* TASK DESCRIPTION:
All lines below starting at the one that holds "Analyst: No, less firmly as" and ending at the one that holds "Engineer: H:I32N makes" should be printed exactly, ends included. Pictures should not be printed, nor anything else.

Stored dataset items
______
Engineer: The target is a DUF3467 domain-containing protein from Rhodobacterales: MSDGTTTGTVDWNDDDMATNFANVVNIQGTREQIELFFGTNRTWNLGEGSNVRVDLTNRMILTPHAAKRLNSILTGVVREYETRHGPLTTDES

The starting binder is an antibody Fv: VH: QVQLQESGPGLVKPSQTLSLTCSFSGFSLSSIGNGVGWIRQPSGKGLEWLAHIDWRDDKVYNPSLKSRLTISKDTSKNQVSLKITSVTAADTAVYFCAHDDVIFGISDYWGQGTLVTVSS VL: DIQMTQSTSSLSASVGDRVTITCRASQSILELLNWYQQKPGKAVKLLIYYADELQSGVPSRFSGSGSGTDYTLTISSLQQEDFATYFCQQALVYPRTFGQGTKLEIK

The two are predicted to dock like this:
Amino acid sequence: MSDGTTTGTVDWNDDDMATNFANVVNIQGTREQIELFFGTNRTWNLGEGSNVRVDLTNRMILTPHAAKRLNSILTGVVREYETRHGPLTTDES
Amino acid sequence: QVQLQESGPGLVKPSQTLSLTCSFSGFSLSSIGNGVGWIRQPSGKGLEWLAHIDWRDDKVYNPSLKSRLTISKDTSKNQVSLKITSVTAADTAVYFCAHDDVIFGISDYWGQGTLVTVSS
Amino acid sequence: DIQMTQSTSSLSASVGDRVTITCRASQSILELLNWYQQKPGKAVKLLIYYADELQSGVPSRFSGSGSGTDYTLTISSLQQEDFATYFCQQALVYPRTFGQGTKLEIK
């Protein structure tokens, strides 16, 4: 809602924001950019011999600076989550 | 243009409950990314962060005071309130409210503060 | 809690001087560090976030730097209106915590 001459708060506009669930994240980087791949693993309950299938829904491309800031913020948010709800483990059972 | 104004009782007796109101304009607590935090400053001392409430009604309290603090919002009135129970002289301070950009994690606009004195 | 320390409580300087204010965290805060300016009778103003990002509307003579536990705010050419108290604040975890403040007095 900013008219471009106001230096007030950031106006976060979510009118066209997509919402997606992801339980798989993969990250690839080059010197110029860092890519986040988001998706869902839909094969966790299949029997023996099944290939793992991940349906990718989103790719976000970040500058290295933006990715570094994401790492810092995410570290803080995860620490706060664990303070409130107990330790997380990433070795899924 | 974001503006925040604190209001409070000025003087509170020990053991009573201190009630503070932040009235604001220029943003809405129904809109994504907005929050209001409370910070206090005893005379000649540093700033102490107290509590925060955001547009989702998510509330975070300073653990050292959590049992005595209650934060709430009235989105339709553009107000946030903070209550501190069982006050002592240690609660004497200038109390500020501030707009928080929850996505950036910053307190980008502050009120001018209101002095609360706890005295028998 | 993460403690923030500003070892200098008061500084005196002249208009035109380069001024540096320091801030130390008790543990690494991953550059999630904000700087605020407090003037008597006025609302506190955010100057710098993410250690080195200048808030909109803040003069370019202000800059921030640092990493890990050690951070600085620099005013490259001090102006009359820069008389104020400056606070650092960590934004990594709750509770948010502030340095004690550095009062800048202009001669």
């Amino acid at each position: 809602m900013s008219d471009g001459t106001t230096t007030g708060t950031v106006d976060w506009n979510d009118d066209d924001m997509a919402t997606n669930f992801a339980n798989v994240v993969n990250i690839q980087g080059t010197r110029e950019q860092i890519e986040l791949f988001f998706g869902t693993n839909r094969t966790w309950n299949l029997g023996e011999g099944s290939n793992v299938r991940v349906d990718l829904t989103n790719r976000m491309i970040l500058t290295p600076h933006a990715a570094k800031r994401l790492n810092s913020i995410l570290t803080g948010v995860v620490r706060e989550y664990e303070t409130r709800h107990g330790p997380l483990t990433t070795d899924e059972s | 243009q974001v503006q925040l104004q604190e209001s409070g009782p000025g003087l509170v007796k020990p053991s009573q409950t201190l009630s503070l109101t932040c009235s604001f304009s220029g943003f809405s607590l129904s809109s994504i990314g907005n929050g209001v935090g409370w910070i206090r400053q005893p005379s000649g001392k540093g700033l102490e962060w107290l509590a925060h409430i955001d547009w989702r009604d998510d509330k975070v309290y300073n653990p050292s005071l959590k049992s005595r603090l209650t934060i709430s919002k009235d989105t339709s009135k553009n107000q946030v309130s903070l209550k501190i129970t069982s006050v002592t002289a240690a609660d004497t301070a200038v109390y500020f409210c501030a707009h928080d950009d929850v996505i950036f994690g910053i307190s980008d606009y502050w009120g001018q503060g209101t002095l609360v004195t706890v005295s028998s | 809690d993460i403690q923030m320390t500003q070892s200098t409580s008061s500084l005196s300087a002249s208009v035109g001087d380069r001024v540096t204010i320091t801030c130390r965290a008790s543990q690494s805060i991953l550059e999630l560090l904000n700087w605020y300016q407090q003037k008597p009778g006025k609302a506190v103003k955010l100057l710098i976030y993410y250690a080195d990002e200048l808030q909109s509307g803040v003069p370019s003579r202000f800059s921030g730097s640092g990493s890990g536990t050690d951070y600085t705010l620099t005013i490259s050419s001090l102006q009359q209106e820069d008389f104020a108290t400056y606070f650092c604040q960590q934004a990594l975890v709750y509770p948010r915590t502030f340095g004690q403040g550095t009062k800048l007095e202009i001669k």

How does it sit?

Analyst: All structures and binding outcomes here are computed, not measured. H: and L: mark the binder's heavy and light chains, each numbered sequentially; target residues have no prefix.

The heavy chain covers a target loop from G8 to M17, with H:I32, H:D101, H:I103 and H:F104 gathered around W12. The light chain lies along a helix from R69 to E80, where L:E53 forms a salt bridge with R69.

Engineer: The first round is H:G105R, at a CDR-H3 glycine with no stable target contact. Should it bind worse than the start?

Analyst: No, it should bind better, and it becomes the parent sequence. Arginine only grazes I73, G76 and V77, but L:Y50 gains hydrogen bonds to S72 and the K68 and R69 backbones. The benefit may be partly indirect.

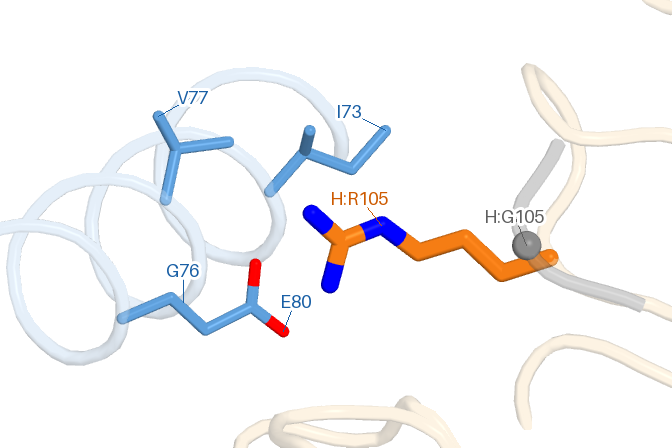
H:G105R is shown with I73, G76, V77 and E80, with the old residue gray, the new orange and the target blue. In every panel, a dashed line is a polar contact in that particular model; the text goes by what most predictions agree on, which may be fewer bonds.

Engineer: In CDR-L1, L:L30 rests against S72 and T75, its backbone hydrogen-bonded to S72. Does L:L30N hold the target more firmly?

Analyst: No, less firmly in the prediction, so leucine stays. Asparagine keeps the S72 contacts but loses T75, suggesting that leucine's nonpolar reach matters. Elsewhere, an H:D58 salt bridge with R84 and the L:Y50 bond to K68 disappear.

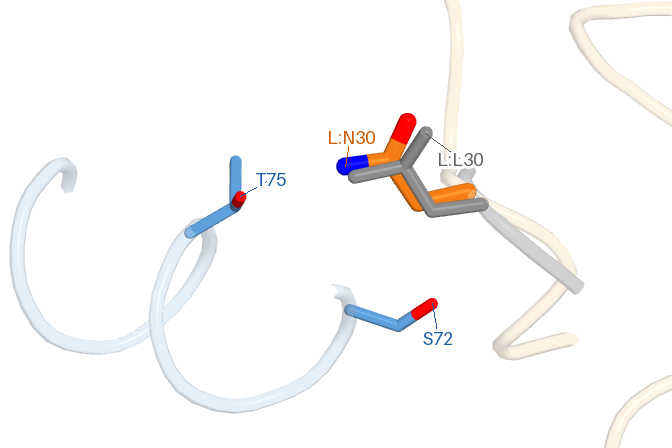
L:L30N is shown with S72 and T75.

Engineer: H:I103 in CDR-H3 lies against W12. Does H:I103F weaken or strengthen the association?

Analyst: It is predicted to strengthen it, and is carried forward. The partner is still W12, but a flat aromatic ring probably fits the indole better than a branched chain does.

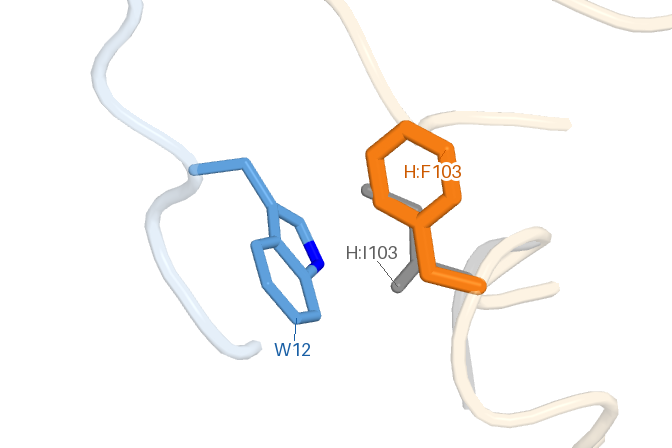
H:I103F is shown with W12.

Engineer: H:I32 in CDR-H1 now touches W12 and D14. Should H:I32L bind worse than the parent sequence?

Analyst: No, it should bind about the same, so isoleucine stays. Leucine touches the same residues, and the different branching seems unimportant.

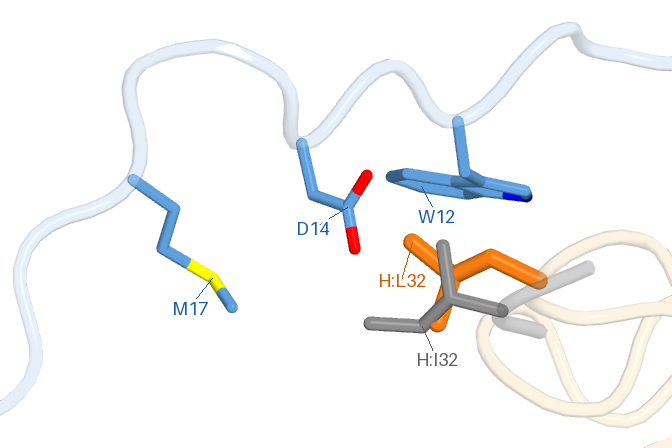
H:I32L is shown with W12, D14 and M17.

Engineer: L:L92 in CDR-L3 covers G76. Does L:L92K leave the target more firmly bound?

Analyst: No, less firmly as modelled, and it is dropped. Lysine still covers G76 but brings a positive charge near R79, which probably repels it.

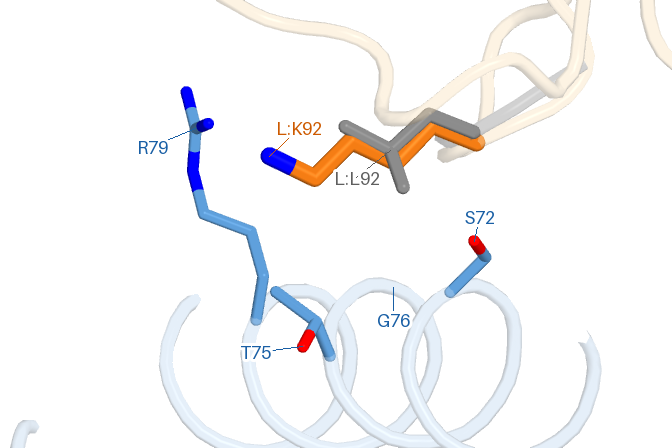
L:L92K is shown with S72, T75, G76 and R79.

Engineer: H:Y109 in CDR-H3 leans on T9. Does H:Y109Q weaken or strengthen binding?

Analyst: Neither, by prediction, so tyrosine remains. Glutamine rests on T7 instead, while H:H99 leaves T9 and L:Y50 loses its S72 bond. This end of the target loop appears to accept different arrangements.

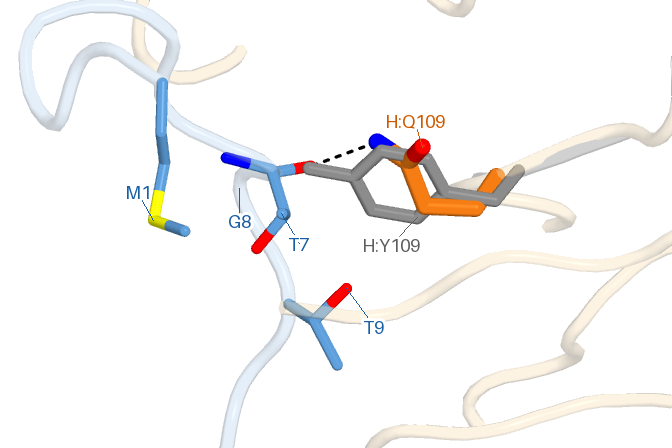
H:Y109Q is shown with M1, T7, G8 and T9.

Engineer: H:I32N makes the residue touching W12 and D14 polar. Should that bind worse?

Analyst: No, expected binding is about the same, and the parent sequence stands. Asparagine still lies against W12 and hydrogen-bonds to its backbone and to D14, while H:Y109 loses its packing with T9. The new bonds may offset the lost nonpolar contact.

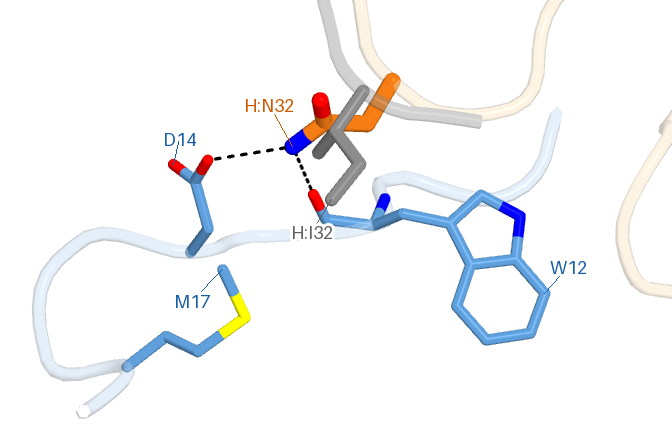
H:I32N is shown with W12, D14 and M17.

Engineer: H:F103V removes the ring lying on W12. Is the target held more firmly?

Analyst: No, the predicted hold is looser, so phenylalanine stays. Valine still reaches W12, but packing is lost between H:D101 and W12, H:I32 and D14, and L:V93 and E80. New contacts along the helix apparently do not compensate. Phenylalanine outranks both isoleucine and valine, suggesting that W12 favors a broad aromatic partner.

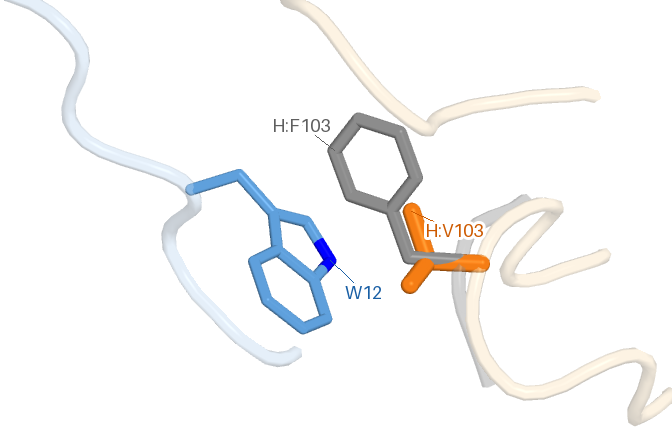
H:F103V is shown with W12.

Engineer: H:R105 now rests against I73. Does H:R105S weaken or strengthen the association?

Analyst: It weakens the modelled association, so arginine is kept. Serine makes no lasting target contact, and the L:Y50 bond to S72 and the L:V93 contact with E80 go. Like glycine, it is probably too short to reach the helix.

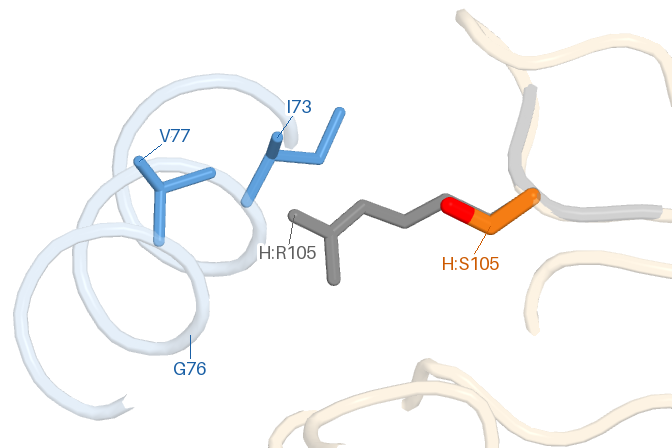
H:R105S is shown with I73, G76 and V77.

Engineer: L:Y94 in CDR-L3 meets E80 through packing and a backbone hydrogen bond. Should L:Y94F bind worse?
______
* THE COMPLETED TASK:
Analyst: No, less firmly as modelled, and it is dropped. Lysine still covers G76 but brings a positive charge near R79, which probably repels it.

L:L92K is shown with S72, T75, G76 and R79.

Engineer: H:Y109 in CDR-H3 leans on T9. Does H:Y109Q weaken or strengthen binding?

Analyst: Neither, by prediction, so tyrosine remains. Glutamine rests on T7 instead, while H:H99 leaves T9 and L:Y50 loses its S72 bond. This end of the target loop appears to accept different arrangements.

H:Y109Q is shown with M1, T7, G8 and T9.

Engineer: H:I32N makes the residue touching W12 and D14 polar. Should that bind worse?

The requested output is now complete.